Una luminosa incertidumbre
El filósofo y teólogo británico Alan Watts (195-1973). Watts, un adelantado en la integración de la filosofía occidental con la oriental, pensaba que existe una diferencia esencial entre creer y tener fe. Veía a la fe como un estado mental opuesto a la creencia. La creencia postula que la verdad tiene una forma única y esa forma es la que uno quiere o desea. “El creyente, escribe este pensador, abrirá su mente a la verdad a condición de que esta encaje con sus ideas y deseos preconcebidos”. A diferencia de esto, en la mirada de Watts, “la fe es una apertura sin reservas de la mente a la verdad, sea ésta lo que fuere”. En la fe no hay prejuicios, concepciones preestablecidas, se trata de avanzar en un terreno desconocido y es necesario para ello un enorme coraje espiritual, una abierta actitud de la mente y del corazón.

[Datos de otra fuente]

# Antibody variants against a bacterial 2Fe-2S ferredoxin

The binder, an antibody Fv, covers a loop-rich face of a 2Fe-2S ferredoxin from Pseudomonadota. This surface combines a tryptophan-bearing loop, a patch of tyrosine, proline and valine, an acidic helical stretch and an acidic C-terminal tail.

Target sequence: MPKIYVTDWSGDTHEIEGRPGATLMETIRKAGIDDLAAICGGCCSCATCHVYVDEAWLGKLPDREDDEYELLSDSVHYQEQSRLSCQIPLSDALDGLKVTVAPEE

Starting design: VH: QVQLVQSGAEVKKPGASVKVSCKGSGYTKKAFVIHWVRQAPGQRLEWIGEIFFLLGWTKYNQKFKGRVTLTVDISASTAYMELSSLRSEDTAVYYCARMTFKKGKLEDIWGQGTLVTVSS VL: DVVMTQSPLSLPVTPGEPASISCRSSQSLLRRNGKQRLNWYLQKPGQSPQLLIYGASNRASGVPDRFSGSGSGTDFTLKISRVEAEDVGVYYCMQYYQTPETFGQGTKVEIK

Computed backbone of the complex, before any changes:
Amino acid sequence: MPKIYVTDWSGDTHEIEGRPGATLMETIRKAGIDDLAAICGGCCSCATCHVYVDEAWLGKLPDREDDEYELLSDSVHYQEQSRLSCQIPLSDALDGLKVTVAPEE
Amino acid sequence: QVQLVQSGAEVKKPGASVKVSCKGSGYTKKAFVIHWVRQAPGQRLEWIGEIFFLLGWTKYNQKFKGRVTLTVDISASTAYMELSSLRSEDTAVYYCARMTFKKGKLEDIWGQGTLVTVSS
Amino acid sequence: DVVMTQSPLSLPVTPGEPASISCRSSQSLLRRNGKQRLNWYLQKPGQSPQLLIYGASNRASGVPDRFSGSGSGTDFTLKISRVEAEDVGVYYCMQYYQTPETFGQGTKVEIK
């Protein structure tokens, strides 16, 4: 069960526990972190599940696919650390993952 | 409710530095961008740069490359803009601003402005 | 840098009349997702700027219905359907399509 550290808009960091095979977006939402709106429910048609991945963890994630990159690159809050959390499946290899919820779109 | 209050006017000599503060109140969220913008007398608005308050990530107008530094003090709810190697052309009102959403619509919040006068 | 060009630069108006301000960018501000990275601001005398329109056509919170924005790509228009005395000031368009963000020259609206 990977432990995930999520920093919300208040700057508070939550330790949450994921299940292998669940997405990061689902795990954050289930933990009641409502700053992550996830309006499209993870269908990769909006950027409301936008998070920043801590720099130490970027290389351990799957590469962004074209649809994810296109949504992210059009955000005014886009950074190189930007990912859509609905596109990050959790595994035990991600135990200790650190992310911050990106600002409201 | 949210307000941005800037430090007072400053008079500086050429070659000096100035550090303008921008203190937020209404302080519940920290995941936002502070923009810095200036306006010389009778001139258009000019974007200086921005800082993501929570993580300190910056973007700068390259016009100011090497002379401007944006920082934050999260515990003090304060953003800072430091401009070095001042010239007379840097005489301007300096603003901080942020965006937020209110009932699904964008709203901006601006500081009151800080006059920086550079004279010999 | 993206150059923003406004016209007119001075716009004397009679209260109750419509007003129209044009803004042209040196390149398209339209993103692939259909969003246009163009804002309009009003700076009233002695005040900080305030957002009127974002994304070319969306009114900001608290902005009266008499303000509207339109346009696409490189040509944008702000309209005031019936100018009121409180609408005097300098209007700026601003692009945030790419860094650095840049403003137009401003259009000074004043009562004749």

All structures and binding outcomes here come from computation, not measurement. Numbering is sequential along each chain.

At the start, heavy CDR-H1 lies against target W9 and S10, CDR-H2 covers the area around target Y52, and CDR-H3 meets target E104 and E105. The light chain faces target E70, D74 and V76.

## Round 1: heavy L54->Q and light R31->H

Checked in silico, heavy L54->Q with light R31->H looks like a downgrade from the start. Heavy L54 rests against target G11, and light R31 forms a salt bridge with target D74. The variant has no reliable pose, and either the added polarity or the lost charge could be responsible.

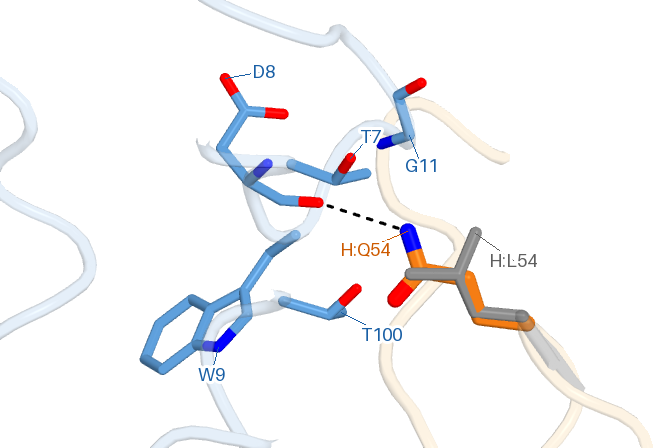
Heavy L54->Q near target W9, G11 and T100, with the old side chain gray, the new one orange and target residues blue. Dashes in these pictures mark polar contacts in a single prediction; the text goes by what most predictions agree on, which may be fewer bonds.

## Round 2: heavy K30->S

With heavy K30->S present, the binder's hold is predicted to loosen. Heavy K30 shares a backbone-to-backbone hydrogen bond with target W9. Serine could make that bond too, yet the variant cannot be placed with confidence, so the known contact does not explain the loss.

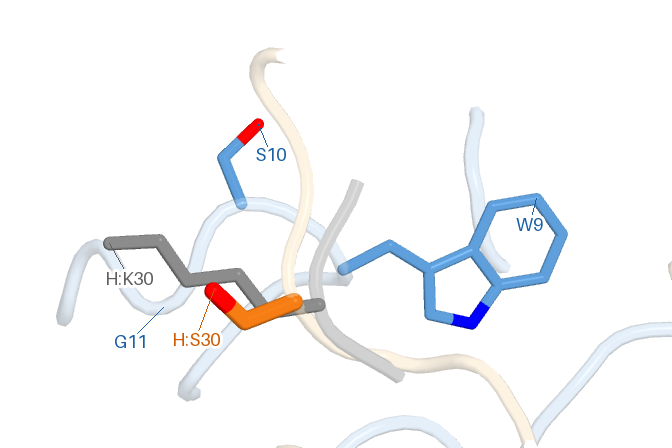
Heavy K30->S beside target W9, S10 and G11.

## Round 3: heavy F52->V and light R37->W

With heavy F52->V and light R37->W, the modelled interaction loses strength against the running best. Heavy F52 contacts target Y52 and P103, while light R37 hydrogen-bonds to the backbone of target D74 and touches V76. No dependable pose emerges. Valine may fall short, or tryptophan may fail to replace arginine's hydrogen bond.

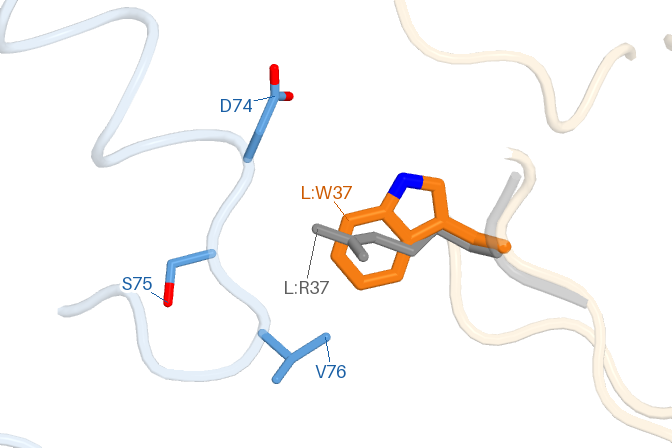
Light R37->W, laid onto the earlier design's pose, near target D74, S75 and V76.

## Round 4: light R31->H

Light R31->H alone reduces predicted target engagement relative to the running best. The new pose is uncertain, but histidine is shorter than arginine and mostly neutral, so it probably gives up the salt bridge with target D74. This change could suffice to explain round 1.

(…) Mientras con la fe ocurre aquello, la creencia busca certezas, seguridad, y si no las encuentra las construye y les da viso de verdad revelada. No admite vivir en la incertidumbre, en el misterio. La creencia es madre de los dogmas, y en los dogmas anida el virus del fundamentalismo. A las creencias se las acata, se las transmite, se las reproduce y tienen carácter de ley. Quien cree no cuestiona, no pregunta, no duda. Obedece el mandato. Y en nombre del dogma puede expulsar, descalificar, desacreditar, cerrar espacios a toda discusión. No necesita seguir investigando, no necesita evolucionar, enriquecer su pensamiento abriéndolo a distintos horizontes. La creencia instala una verdad única y excluyente, no hay lugar para otras, y si estas aparecen se instala la amenaza del enfrentamiento, de la intolerancia, de la guerra (en todas sus formas, desde la virulencia de la palabra, hasta la inclemencia destructora de las armas).

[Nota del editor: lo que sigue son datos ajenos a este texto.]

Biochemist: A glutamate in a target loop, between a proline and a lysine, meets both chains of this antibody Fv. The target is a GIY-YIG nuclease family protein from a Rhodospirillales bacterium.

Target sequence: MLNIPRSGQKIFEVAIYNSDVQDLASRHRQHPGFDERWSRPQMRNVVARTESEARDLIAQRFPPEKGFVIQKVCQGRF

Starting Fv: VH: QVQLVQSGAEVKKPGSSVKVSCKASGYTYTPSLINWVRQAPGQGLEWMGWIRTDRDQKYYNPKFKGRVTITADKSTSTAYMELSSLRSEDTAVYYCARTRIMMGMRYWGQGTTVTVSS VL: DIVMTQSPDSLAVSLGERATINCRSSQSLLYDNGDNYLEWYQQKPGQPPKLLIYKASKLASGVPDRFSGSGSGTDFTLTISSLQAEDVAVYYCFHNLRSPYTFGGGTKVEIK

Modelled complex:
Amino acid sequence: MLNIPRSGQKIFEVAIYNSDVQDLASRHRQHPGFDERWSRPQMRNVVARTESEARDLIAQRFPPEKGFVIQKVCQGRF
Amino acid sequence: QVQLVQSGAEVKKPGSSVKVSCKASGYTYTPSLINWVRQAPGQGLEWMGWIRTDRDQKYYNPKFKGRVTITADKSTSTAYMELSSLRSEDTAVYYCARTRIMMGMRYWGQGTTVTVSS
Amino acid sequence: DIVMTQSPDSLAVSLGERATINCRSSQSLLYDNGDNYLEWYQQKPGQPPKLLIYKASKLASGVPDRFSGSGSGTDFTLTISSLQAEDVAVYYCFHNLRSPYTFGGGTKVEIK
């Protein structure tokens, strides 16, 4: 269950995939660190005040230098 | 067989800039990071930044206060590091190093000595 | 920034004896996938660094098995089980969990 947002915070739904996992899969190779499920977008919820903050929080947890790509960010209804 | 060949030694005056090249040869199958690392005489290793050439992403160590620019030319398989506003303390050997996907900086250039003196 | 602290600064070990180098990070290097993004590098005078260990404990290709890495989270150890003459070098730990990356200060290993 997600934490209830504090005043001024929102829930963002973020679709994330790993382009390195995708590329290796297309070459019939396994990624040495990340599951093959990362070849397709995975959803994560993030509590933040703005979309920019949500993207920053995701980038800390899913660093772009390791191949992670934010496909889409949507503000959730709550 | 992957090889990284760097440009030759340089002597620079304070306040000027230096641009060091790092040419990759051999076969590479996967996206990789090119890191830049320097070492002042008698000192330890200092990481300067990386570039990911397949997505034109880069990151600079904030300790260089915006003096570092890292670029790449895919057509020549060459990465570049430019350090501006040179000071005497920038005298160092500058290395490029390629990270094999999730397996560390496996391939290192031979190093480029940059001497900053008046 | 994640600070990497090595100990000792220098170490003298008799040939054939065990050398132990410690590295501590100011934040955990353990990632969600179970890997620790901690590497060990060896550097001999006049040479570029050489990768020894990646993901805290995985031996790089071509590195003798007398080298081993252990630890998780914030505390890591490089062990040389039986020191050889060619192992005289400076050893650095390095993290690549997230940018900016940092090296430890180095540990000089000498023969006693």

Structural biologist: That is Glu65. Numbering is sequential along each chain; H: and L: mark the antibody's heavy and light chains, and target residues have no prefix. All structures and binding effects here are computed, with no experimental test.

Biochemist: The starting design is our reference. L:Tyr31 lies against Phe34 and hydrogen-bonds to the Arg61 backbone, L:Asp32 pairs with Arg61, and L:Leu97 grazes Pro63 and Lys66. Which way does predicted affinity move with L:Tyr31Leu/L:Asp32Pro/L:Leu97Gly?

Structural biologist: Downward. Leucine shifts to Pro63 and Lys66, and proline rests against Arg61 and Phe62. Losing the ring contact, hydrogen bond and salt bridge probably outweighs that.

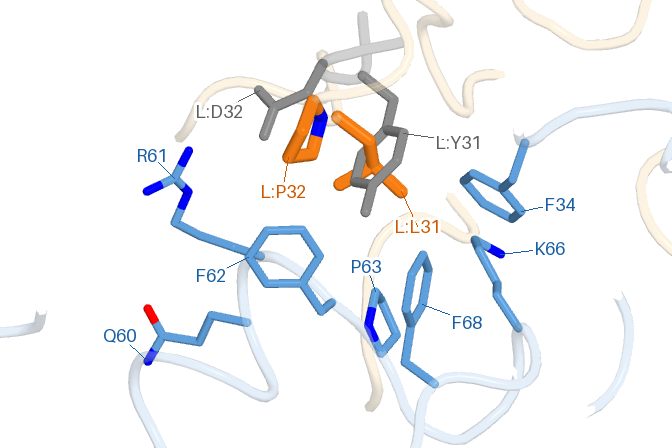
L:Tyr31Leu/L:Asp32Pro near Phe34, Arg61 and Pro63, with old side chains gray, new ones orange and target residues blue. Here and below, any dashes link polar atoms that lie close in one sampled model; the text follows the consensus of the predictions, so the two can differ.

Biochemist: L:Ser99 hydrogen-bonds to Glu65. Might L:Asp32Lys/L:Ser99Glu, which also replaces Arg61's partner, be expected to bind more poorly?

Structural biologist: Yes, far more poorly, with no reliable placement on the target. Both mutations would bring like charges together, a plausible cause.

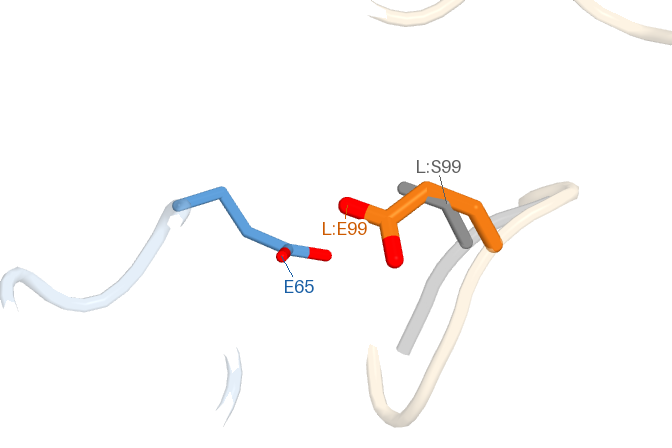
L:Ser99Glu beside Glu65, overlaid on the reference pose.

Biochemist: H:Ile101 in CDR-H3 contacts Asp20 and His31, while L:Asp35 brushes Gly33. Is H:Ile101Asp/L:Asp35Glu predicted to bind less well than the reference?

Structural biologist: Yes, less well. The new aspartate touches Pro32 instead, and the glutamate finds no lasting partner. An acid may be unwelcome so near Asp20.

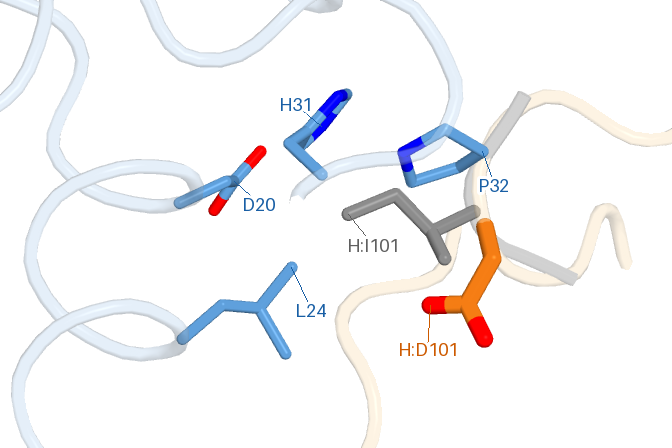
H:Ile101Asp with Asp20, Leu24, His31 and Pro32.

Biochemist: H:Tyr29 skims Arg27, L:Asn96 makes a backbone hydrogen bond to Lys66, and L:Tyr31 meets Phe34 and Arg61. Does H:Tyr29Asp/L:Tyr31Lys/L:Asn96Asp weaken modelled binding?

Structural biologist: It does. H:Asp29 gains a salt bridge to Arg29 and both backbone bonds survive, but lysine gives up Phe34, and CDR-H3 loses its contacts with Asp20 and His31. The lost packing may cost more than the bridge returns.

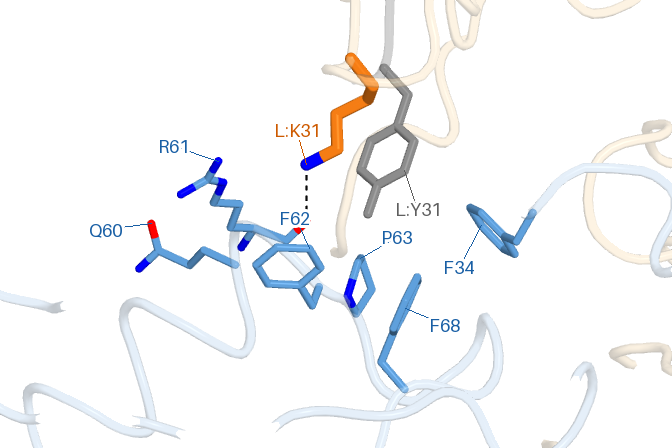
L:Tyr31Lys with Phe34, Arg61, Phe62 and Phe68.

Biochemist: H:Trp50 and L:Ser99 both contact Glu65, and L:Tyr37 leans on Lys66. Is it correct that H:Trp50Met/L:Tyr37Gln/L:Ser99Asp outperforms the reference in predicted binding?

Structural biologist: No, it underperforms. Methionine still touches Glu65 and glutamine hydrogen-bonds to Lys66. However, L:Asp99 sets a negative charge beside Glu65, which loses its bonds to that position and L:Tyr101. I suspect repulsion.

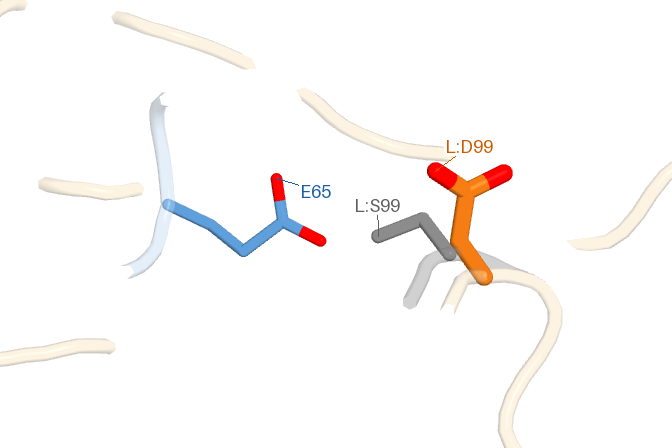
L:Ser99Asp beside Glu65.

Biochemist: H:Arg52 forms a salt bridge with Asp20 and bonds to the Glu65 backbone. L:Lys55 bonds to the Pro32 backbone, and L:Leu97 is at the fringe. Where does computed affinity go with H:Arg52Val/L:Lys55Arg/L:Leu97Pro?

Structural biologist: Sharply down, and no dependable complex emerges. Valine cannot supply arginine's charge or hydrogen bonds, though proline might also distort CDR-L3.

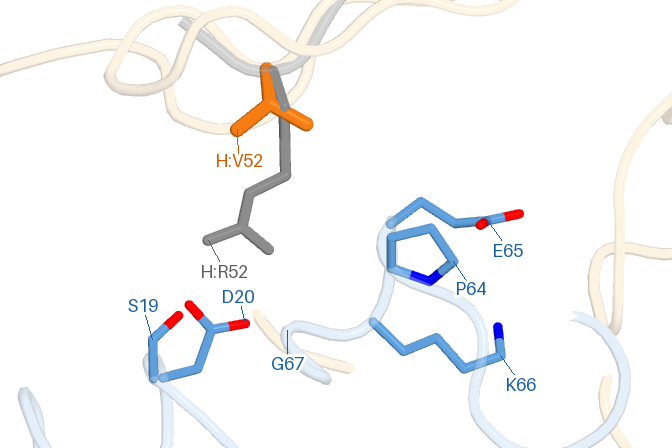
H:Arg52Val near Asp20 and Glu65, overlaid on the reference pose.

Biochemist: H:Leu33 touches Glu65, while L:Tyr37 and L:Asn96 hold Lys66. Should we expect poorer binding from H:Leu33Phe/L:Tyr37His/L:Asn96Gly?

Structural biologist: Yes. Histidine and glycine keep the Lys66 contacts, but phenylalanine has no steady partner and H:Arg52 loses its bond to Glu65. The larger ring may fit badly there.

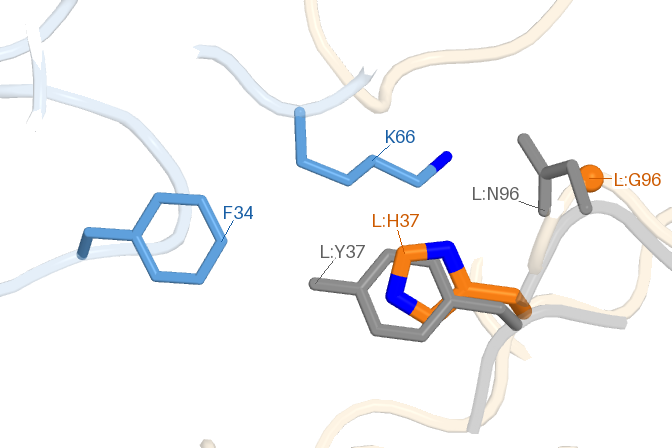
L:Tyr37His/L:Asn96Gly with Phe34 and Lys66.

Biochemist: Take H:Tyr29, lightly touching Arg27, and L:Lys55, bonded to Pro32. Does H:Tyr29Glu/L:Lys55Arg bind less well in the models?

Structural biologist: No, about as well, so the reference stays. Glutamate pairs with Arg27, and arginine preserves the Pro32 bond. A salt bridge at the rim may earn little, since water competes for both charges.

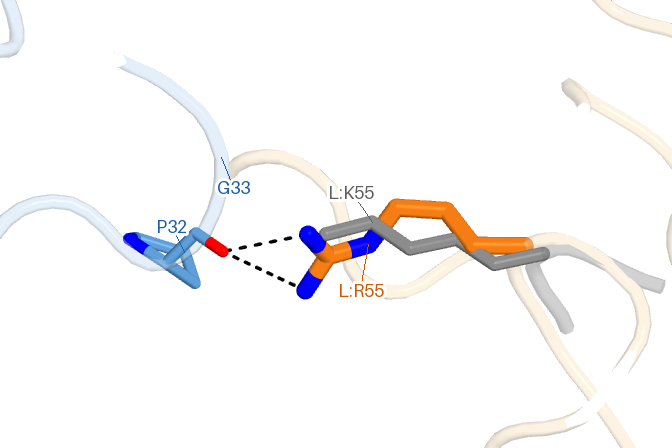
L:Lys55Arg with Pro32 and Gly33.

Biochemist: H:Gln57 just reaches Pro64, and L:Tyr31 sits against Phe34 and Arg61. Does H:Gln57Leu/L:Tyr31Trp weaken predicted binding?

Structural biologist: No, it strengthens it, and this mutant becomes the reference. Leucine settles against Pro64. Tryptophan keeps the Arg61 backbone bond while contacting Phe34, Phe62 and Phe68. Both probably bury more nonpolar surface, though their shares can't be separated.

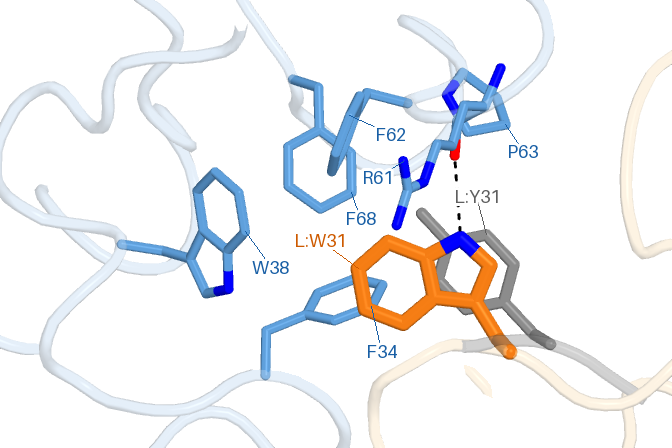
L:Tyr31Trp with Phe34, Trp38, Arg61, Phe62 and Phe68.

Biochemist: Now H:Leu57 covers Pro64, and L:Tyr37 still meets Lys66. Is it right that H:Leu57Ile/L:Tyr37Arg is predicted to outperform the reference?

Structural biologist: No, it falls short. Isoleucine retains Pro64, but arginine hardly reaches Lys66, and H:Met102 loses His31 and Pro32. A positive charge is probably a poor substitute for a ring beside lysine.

“La creencia se aferra, mientras la fe es un dejarse ir”, sintetiza Watts con precisión. (…) A la luz del pensamiento de Watts pareciera que las verdaderas cuestiones de fe no tienen que ver con el dogma sino con el misterio, con la fluidez del acontecer antes que con el prejuicio. Entendida así, la fe sería una celebración de la diversidad, un antídoto contra la in tolerancia, una iluminadora invitación a la aceptación.          
(…) Salir de la cárcel de las creencias ayuda a mirar el futuro y avanzar hacia él. Y a hacerlo desde diferentes puntos de partida. Las creencias tienen que ver con lo preconcebido, con lo imaginado, con lo que alguna vez fue (y se pretende que siga siendo, siempre igual, sin admitir evolución). La fe abre los ojos y la mente, ensancha los horizontes, ayuda a transformar campos de batalla en campos de encuentro, de integración de cooperación.

“La diferencia entre paisaje y paisaje es poca, pero hay una gran diferencia entre los que lo miran”, advertía Ralph Waldo Emerson (1803-1882), filósofo, pastor y poeta, uno de los fundadores del trascendentalismo, poderoso movimiento que hacia mediados del siglo XIX proponía celebrar al hombre como centro del universo y, desde ahí, zambullirse, en la naturaleza, en la contemplación, trascender la conciencia individual. (…)En su frase podemos leer que mientras el mundo que habitamos es el mismo para todos, los ojos que lo observan son siempre únicos y diferentes. Enfrentarnos por establecer solo una de esas miradas como la verdadera degrada y empobrece la existencia de todos.